Integrating pathway knowledge with deep neural networks to reduce the dimensionality in single-cell RNA-seq data.

Abstract

Single-cell RNA sequencing (scRNA-seq) data provide valuable insights into cellular heterogeneity which is significantly improving the current knowledge on biology and human disease. One of the main applications of scRNA-seq data analysis is the identification of new cell types and cell states. Deep neural networks (DNNs) are among the best methods to address this problem. However, this performance comes with the trade-off for a lack of interpretability in the results. In this work we propose an intelligible pathway-driven neural network to correctly solve cell-type related problems at single-cell resolution while providing a biologically meaningful representation of the data. In this study, we explored the deep neural networks constrained by several types of prior biological information, e.g. signaling pathway information, as a way to reduce the dimensionality of the scRNA-seq data. We have tested the proposed biologically-based architectures on thousands of cells of human and mouse origin across a collection of public datasets in order to check the performance of the model. Specifically, we tested the architecture across different validation scenarios that try to mimic how unknown cell types are clustered by the DNN and how it correctly annotates cell types by querying a database in a retrieval problem. Moreover, our approach demonstrated to be comparable to other less interpretable DNN approaches constrained by using protein-protein interactions gene regulation data.
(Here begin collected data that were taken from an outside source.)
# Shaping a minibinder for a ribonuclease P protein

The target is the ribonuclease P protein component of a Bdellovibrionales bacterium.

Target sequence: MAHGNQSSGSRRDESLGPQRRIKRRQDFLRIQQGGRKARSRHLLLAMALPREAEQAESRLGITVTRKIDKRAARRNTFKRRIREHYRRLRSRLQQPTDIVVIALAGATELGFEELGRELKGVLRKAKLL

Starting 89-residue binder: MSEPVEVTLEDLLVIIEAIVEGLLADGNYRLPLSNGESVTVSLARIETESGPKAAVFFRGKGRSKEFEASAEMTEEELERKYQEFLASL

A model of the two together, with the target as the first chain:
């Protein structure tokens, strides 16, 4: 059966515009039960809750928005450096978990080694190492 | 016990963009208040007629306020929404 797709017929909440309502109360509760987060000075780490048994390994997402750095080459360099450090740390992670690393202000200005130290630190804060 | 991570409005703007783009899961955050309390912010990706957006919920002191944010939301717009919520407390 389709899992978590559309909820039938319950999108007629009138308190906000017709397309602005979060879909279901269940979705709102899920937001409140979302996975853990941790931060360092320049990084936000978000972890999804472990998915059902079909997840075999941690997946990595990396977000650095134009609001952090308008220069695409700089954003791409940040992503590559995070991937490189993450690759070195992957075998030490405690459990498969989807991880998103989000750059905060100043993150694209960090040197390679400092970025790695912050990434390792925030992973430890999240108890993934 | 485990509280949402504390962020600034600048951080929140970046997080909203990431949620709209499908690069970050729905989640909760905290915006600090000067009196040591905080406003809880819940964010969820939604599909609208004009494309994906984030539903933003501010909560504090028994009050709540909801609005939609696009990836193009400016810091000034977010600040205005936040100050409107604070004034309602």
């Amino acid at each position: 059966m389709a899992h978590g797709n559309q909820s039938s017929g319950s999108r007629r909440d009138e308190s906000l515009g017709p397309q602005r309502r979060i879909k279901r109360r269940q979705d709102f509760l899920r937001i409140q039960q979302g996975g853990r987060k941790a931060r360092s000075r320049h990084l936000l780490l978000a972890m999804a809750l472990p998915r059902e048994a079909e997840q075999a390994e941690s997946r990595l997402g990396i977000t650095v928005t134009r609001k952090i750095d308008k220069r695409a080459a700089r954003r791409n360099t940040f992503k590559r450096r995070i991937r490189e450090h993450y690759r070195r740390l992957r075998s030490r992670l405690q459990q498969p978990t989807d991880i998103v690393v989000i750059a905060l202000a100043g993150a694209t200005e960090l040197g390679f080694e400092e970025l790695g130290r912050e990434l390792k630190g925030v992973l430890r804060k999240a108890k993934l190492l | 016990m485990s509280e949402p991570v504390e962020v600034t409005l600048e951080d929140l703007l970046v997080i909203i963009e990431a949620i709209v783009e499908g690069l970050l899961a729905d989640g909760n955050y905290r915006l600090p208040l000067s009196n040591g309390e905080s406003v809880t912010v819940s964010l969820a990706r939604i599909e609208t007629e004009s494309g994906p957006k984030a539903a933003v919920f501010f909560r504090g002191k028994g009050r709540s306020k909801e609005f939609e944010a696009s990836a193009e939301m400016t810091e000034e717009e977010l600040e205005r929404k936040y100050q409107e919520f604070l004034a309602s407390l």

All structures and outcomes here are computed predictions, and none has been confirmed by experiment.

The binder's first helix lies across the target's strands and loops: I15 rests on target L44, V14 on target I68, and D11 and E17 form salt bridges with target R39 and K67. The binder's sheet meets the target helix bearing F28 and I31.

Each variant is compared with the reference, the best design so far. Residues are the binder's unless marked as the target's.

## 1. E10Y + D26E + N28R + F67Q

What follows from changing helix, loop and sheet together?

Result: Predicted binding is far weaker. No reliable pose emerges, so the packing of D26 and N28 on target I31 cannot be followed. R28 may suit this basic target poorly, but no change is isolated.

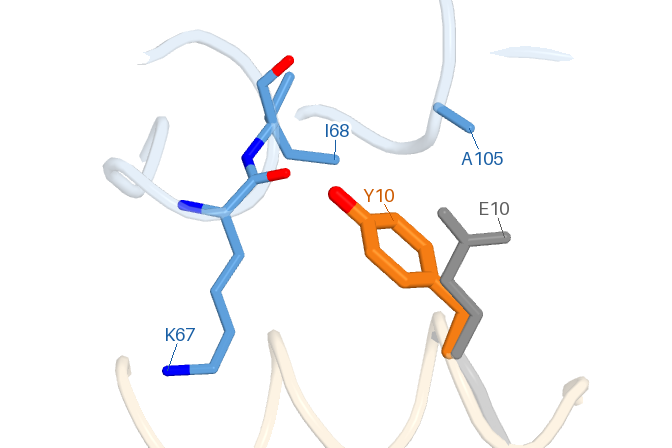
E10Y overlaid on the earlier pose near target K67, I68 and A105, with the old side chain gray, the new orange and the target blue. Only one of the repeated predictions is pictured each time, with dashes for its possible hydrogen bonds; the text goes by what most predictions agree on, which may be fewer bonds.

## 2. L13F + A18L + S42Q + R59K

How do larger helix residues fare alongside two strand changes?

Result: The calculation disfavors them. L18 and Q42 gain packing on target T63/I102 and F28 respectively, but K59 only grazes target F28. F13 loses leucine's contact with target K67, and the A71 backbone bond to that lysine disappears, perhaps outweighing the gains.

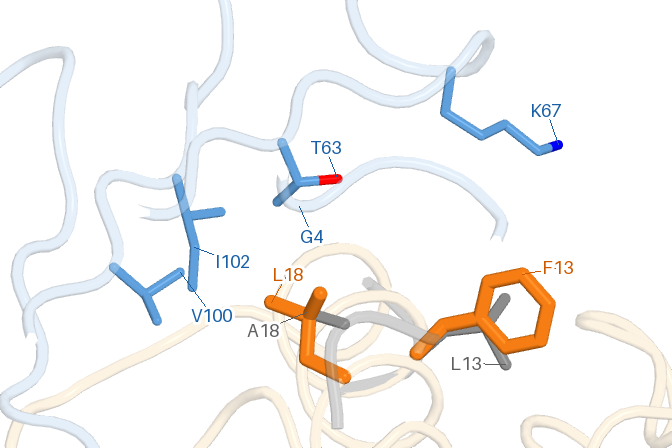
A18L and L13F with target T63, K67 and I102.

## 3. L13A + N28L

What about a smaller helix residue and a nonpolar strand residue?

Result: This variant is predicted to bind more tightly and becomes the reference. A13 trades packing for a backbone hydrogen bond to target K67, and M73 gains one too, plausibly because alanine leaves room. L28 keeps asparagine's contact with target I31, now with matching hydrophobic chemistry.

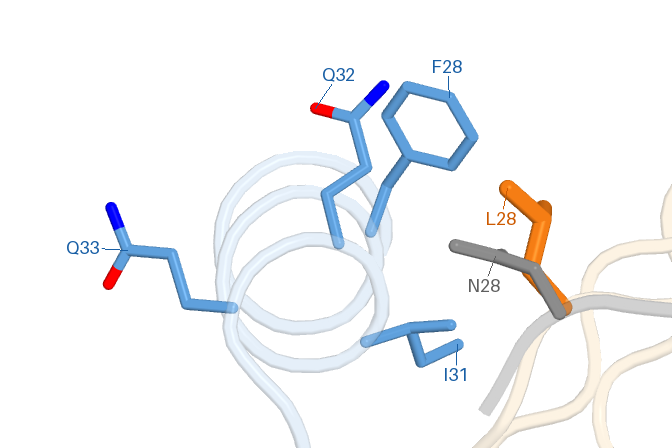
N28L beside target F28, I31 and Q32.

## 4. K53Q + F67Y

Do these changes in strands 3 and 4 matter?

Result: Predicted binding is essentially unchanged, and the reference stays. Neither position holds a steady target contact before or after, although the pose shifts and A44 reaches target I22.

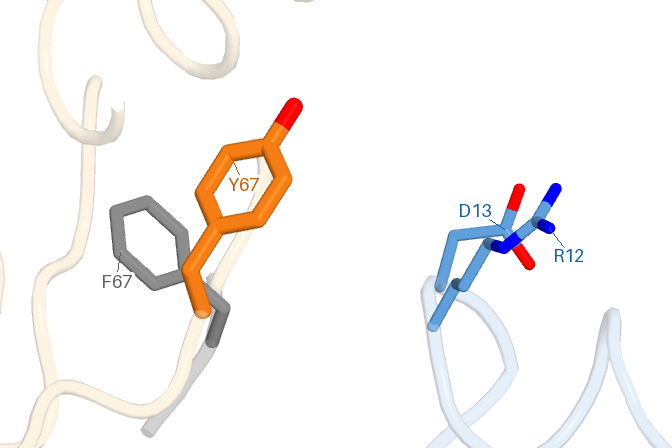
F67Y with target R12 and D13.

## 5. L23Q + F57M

Finally, we show how the latent structure learned by the network could be used to visualize and to interpret the composition of human single cell datasets. Here we demonstrate how the integration of pathways, which convey fundamental information on functional relationships between genes, with DNNs, that provide an excellent classification framework, results in an excellent alternative to learn a biologically meaningful representation of scRNA-seq data. In addition, the introduction of prior biological knowledge in the DNN reduces the size of the network architecture. Comparative results demonstrate a superior performance of this approach with respect to other similar approaches. As an additional advantage, the use of pathways within the DNN structure enables easy interpretability of the results by connecting features to cell functionalities by means of the pathway nodes, as demonstrated with an example with human melanoma tumor cells.